*** EXTRACTED ENTRIES ***

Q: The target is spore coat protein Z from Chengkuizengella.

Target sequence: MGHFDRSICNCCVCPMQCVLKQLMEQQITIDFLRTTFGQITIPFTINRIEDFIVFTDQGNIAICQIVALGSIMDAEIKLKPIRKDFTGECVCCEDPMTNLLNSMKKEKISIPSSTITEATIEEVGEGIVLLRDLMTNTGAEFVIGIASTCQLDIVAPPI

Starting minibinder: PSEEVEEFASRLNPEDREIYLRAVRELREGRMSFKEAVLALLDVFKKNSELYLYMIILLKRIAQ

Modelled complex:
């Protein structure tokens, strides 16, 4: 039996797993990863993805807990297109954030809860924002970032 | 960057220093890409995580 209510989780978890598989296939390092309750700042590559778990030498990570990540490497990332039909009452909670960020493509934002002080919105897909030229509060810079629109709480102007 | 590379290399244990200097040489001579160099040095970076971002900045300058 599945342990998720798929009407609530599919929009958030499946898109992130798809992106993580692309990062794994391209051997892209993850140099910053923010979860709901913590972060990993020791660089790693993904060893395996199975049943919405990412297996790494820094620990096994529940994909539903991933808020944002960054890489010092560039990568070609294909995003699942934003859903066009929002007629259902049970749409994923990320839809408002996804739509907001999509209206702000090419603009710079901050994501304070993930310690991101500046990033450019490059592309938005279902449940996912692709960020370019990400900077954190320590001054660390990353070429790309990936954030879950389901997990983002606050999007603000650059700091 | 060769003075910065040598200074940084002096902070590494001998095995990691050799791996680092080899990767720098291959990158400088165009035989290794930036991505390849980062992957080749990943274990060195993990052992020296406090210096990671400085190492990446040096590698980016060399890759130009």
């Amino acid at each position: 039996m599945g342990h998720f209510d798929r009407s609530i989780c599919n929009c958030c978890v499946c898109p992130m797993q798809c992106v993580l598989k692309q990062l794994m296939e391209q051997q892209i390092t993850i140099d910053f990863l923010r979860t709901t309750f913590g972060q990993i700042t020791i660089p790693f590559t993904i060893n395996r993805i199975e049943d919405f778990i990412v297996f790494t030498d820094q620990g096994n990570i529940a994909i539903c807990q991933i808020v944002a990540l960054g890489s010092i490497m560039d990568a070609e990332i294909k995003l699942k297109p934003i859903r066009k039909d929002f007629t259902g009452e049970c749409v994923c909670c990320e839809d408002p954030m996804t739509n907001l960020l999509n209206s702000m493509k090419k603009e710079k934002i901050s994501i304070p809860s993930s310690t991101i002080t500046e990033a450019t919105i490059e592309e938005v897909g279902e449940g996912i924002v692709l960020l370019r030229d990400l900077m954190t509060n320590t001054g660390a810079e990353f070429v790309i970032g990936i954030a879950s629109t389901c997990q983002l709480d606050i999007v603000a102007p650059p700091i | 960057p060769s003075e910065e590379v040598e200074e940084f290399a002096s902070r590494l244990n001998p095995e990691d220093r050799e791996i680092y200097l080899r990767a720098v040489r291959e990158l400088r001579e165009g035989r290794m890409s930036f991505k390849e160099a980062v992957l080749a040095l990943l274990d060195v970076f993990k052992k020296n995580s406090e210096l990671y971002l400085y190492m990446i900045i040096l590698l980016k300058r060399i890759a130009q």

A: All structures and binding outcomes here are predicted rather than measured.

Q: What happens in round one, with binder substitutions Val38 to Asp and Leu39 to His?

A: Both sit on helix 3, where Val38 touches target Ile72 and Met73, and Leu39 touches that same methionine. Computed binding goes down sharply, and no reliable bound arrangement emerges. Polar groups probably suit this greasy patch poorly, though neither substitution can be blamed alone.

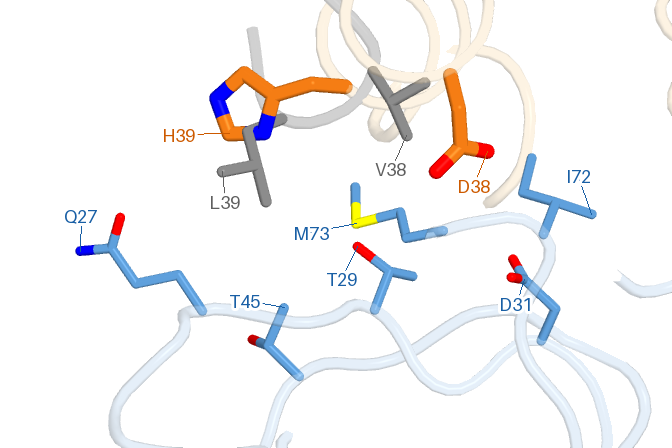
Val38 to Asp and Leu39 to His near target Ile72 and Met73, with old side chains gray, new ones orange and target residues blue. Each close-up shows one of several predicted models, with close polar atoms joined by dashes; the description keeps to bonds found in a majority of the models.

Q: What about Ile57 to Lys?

*** End of EXTRACTED ENTRIES ***

WORK REQUIRED:
With "predicted" as the string to match, show every line of the entries above that has it.

RESULT OF THIS TASK:
A: All structures and binding outcomes here are predicted rather than measured.
Val38 to Asp and Leu39 to His near target Ile72 and Met73, with old side chains gray, new ones orange and target residues blue. Each close-up shows one of several predicted models, with close polar atoms joined by dashes; the description keeps to bonds found in a majority of the models.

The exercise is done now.